Extracted data:
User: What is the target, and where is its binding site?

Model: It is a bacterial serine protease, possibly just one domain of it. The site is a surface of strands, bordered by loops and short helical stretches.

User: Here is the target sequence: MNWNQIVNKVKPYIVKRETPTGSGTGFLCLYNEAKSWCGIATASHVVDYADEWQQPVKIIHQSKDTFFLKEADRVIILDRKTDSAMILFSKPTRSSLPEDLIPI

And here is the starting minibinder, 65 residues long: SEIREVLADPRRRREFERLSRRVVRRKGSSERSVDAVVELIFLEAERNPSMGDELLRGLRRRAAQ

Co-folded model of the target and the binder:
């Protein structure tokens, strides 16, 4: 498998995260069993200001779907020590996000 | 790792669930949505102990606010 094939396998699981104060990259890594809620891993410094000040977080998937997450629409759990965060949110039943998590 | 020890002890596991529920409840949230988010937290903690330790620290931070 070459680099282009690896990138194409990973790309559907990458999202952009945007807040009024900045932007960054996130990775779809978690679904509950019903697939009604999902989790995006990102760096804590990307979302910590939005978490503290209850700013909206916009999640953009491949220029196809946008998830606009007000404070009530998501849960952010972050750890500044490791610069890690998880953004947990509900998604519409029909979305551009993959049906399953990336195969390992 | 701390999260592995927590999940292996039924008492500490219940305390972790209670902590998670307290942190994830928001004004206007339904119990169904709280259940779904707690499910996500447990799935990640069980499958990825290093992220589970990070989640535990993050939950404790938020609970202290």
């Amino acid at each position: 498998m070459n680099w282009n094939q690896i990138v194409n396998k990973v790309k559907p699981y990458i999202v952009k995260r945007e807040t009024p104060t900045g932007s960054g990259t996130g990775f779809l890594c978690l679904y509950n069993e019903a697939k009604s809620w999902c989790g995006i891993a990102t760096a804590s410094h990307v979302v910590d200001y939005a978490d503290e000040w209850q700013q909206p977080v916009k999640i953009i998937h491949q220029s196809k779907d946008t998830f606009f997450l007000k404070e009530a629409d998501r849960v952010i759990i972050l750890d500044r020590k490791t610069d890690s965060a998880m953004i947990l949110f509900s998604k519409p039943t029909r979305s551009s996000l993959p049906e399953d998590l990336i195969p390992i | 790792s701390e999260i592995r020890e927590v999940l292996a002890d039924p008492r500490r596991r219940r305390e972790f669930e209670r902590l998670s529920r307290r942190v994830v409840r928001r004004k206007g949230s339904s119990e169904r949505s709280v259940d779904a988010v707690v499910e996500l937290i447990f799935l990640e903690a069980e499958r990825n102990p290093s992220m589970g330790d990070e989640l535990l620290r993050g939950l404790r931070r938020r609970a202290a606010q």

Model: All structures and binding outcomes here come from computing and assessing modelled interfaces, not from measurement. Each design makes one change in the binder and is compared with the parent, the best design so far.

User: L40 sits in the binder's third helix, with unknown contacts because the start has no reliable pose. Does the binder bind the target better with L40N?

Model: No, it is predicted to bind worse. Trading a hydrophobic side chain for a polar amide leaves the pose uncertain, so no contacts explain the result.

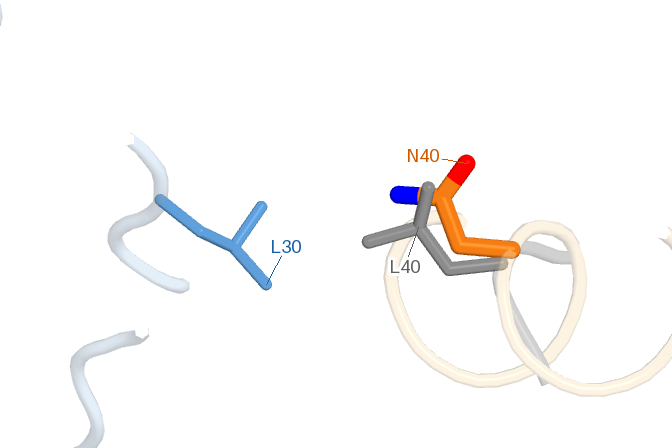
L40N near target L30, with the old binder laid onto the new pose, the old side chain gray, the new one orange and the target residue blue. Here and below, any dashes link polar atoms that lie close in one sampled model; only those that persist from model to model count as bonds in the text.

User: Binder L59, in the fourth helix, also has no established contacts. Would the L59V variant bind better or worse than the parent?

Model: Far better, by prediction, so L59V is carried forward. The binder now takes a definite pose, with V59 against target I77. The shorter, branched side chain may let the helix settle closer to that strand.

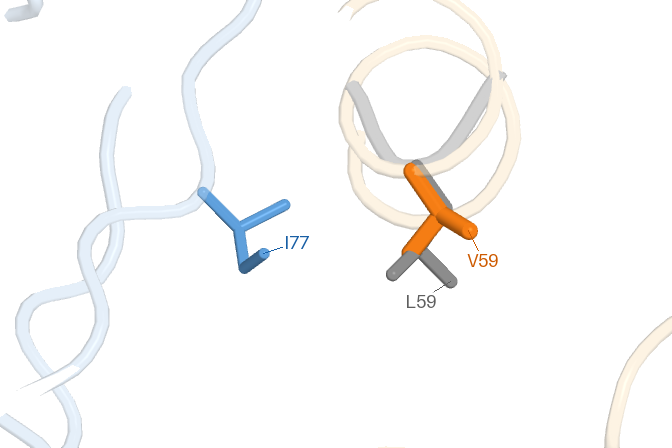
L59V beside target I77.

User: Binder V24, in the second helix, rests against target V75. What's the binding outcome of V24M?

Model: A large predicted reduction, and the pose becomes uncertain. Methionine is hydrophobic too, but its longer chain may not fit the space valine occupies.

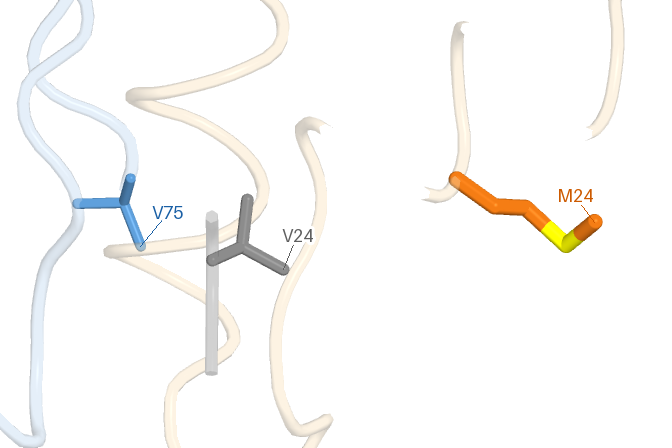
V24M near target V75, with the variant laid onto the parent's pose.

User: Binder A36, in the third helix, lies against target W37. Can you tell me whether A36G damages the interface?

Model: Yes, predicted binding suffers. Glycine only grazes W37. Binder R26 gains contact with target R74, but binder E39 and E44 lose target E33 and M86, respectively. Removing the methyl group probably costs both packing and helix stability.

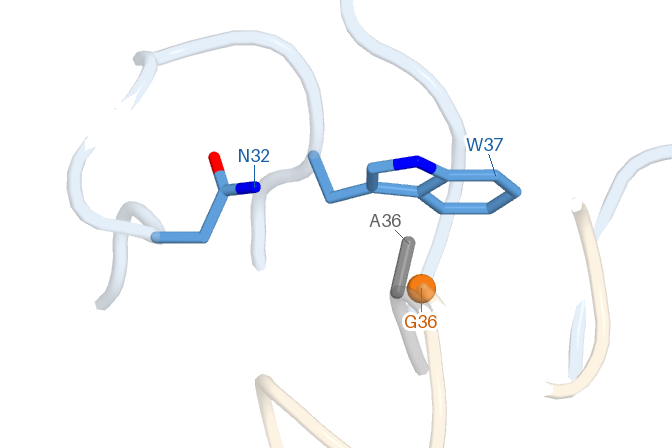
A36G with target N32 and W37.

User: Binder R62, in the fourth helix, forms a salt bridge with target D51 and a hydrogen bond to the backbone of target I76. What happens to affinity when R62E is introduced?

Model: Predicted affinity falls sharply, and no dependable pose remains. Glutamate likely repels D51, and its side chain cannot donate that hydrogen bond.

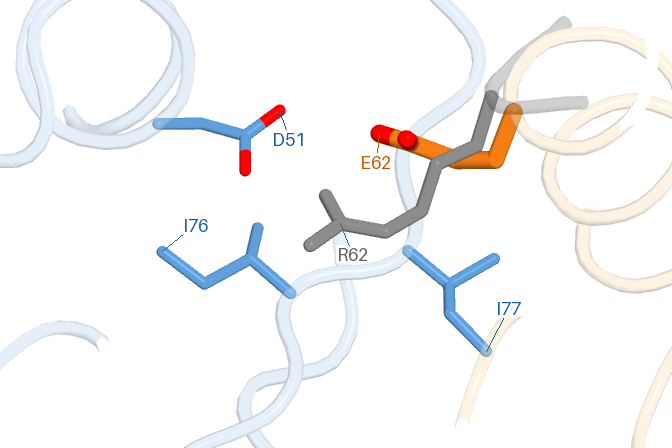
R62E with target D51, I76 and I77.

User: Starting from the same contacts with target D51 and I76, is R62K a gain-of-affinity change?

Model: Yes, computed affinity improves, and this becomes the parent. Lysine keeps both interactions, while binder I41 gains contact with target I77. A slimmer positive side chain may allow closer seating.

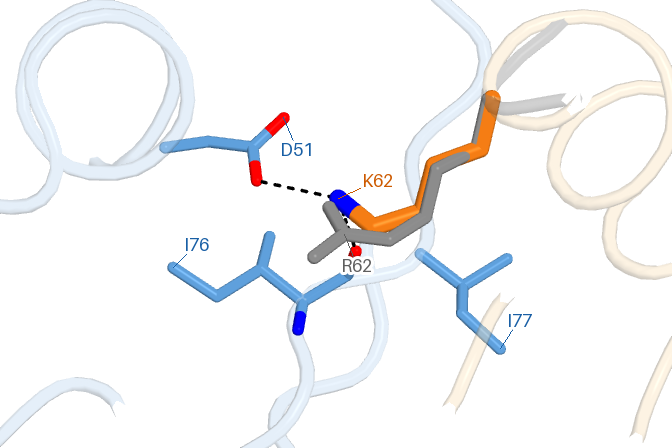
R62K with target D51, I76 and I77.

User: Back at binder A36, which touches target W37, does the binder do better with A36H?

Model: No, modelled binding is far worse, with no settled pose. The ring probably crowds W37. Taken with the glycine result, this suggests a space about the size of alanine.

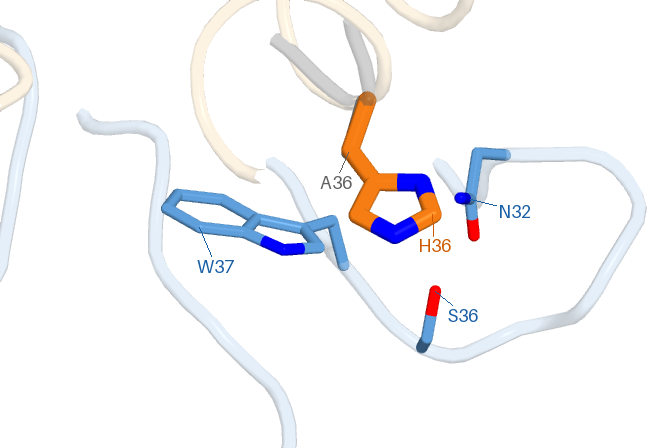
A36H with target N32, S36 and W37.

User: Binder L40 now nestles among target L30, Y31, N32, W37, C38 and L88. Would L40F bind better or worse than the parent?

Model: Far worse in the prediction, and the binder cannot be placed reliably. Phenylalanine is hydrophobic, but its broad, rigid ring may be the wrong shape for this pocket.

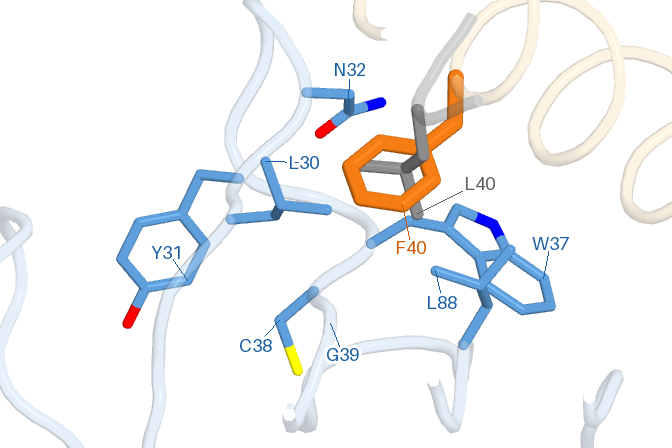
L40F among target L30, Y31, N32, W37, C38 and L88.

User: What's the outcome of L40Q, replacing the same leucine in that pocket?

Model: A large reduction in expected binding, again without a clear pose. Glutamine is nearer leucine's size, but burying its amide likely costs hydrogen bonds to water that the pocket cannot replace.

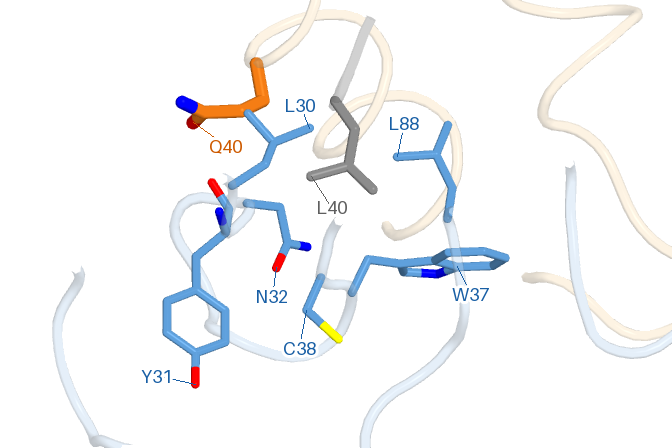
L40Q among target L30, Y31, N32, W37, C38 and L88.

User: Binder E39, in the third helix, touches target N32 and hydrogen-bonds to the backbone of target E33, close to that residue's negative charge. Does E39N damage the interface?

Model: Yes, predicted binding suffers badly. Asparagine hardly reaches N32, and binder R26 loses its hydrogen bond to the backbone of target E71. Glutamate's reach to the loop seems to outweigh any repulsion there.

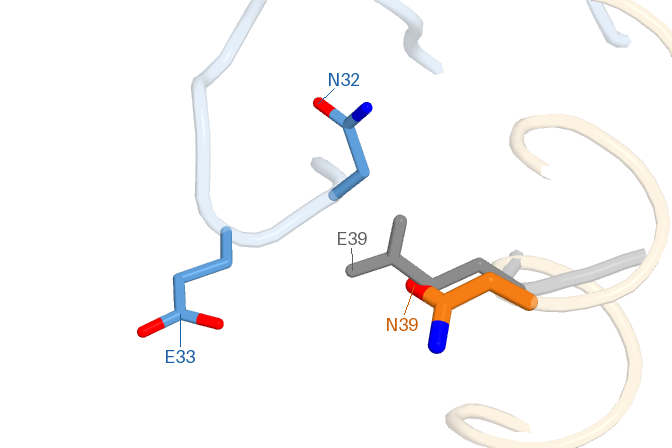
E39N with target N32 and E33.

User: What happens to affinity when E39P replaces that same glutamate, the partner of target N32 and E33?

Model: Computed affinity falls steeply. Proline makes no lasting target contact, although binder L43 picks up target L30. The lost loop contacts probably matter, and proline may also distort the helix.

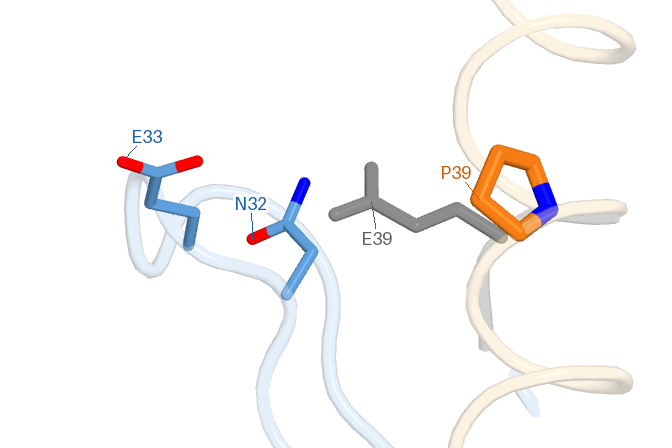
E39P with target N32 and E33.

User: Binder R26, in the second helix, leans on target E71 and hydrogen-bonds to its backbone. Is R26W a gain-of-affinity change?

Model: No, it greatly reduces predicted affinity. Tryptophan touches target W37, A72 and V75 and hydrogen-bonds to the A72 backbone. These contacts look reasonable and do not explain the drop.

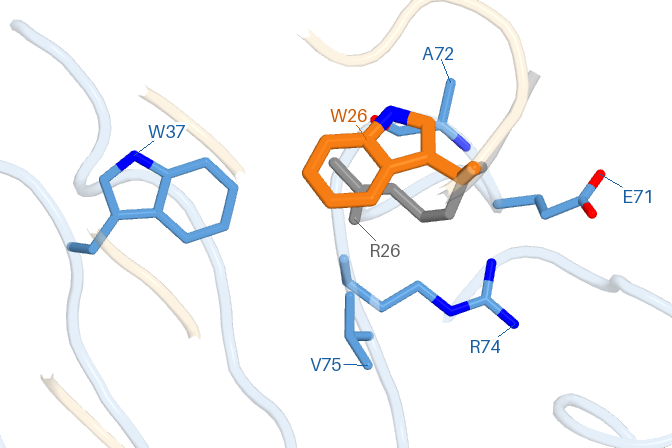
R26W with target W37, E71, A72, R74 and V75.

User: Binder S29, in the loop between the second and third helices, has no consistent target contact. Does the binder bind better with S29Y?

Aim of the task: Print all entries exactly, without images.

Exercise output:
User: What is the target, and where is its binding site?

Model: It is a bacterial serine protease, possibly just one domain of it. The site is a surface of strands, bordered by loops and short helical stretches.

User: Here is the target sequence: MNWNQIVNKVKPYIVKRETPTGSGTGFLCLYNEAKSWCGIATASHVVDYADEWQQPVKIIHQSKDTFFLKEADRVIILDRKTDSAMILFSKPTRSSLPEDLIPI

And here is the starting minibinder, 65 residues long: SEIREVLADPRRRREFERLSRRVVRRKGSSERSVDAVVELIFLEAERNPSMGDELLRGLRRRAAQ

Co-folded model of the target and the binder:
């Protein structure tokens, strides 16, 4: 498998995260069993200001779907020590996000 | 790792669930949505102990606010 094939396998699981104060990259890594809620891993410094000040977080998937997450629409759990965060949110039943998590 | 020890002890596991529920409840949230988010937290903690330790620290931070 070459680099282009690896990138194409990973790309559907990458999202952009945007807040009024900045932007960054996130990775779809978690679904509950019903697939009604999902989790995006990102760096804590990307979302910590939005978490503290209850700013909206916009999640953009491949220029196809946008998830606009007000404070009530998501849960952010972050750890500044490791610069890690998880953004947990509900998604519409029909979305551009993959049906399953990336195969390992 | 701390999260592995927590999940292996039924008492500490219940305390972790209670902590998670307290942190994830928001004004206007339904119990169904709280259940779904707690499910996500447990799935990640069980499958990825290093992220589970990070989640535990993050939950404790938020609970202290």
């Amino acid at each position: 498998m070459n680099w282009n094939q690896i990138v194409n396998k990973v790309k559907p699981y990458i999202v952009k995260r945007e807040t009024p104060t900045g932007s960054g990259t996130g990775f779809l890594c978690l679904y509950n069993e019903a697939k009604s809620w999902c989790g995006i891993a990102t760096a804590s410094h990307v979302v910590d200001y939005a978490d503290e000040w209850q700013q909206p977080v916009k999640i953009i998937h491949q220029s196809k779907d946008t998830f606009f997450l007000k404070e009530a629409d998501r849960v952010i759990i972050l750890d500044r020590k490791t610069d890690s965060a998880m953004i947990l949110f509900s998604k519409p039943t029909r979305s551009s996000l993959p049906e399953d998590l990336i195969p390992i | 790792s701390e999260i592995r020890e927590v999940l292996a002890d039924p008492r500490r596991r219940r305390e972790f669930e209670r902590l998670s529920r307290r942190v994830v409840r928001r004004k206007g949230s339904s119990e169904r949505s709280v259940d779904a988010v707690v499910e996500l937290i447990f799935l990640e903690a069980e499958r990825n102990p290093s992220m589970g330790d990070e989640l535990l620290r993050g939950l404790r931070r938020r609970a202290a606010q």

Model: All structures and binding outcomes here come from computing and assessing modelled interfaces, not from measurement. Each design makes one change in the binder and is compared with the parent, the best design so far.

User: L40 sits in the binder's third helix, with unknown contacts because the start has no reliable pose. Does the binder bind the target better with L40N?

Model: No, it is predicted to bind worse. Trading a hydrophobic side chain for a polar amide leaves the pose uncertain, so no contacts explain the result.

L40N near target L30, with the old binder laid onto the new pose, the old side chain gray, the new one orange and the target residue blue. Here and below, any dashes link polar atoms that lie close in one sampled model; only those that persist from model to model count as bonds in the text.

User: Binder L59, in the fourth helix, also has no established contacts. Would the L59V variant bind better or worse than the parent?

Model: Far better, by prediction, so L59V is carried forward. The binder now takes a definite pose, with V59 against target I77. The shorter, branched side chain may let the helix settle closer to that strand.

L59V beside target I77.

User: Binder V24, in the second helix, rests against target V75. What's the binding outcome of V24M?

Model: A large predicted reduction, and the pose becomes uncertain. Methionine is hydrophobic too, but its longer chain may not fit the space valine occupies.

V24M near target V75, with the variant laid onto the parent's pose.

User: Binder A36, in the third helix, lies against target W37. Can you tell me whether A36G damages the interface?

Model: Yes, predicted binding suffers. Glycine only grazes W37. Binder R26 gains contact with target R74, but binder E39 and E44 lose target E33 and M86, respectively. Removing the methyl group probably costs both packing and helix stability.

A36G with target N32 and W37.

User: Binder R62, in the fourth helix, forms a salt bridge with target D51 and a hydrogen bond to the backbone of target I76. What happens to affinity when R62E is introduced?

Model: Predicted affinity falls sharply, and no dependable pose remains. Glutamate likely repels D51, and its side chain cannot donate that hydrogen bond.

R62E with target D51, I76 and I77.

User: Starting from the same contacts with target D51 and I76, is R62K a gain-of-affinity change?

Model: Yes, computed affinity improves, and this becomes the parent. Lysine keeps both interactions, while binder I41 gains contact with target I77. A slimmer positive side chain may allow closer seating.

R62K with target D51, I76 and I77.

User: Back at binder A36, which touches target W37, does the binder do better with A36H?

Model: No, modelled binding is far worse, with no settled pose. The ring probably crowds W37. Taken with the glycine result, this suggests a space about the size of alanine.

A36H with target N32, S36 and W37.

User: Binder L40 now nestles among target L30, Y31, N32, W37, C38 and L88. Would L40F bind better or worse than the parent?

Model: Far worse in the prediction, and the binder cannot be placed reliably. Phenylalanine is hydrophobic, but its broad, rigid ring may be the wrong shape for this pocket.

L40F among target L30, Y31, N32, W37, C38 and L88.

User: What's the outcome of L40Q, replacing the same leucine in that pocket?

Model: A large reduction in expected binding, again without a clear pose. Glutamine is nearer leucine's size, but burying its amide likely costs hydrogen bonds to water that the pocket cannot replace.

L40Q among target L30, Y31, N32, W37, C38 and L88.

User: Binder E39, in the third helix, touches target N32 and hydrogen-bonds to the backbone of target E33, close to that residue's negative charge. Does E39N damage the interface?

Model: Yes, predicted binding suffers badly. Asparagine hardly reaches N32, and binder R26 loses its hydrogen bond to the backbone of target E71. Glutamate's reach to the loop seems to outweigh any repulsion there.

E39N with target N32 and E33.

User: What happens to affinity when E39P replaces that same glutamate, the partner of target N32 and E33?

Model: Computed affinity falls steeply. Proline makes no lasting target contact, although binder L43 picks up target L30. The lost loop contacts probably matter, and proline may also distort the helix.

E39P with target N32 and E33.

User: Binder R26, in the second helix, leans on target E71 and hydrogen-bonds to its backbone. Is R26W a gain-of-affinity change?

Model: No, it greatly reduces predicted affinity. Tryptophan touches target W37, A72 and V75 and hydrogen-bonds to the A72 backbone. These contacts look reasonable and do not explain the drop.

R26W with target W37, E71, A72, R74 and V75.

User: Binder S29, in the loop between the second and third helices, has no consistent target contact. Does the binder bind better with S29Y?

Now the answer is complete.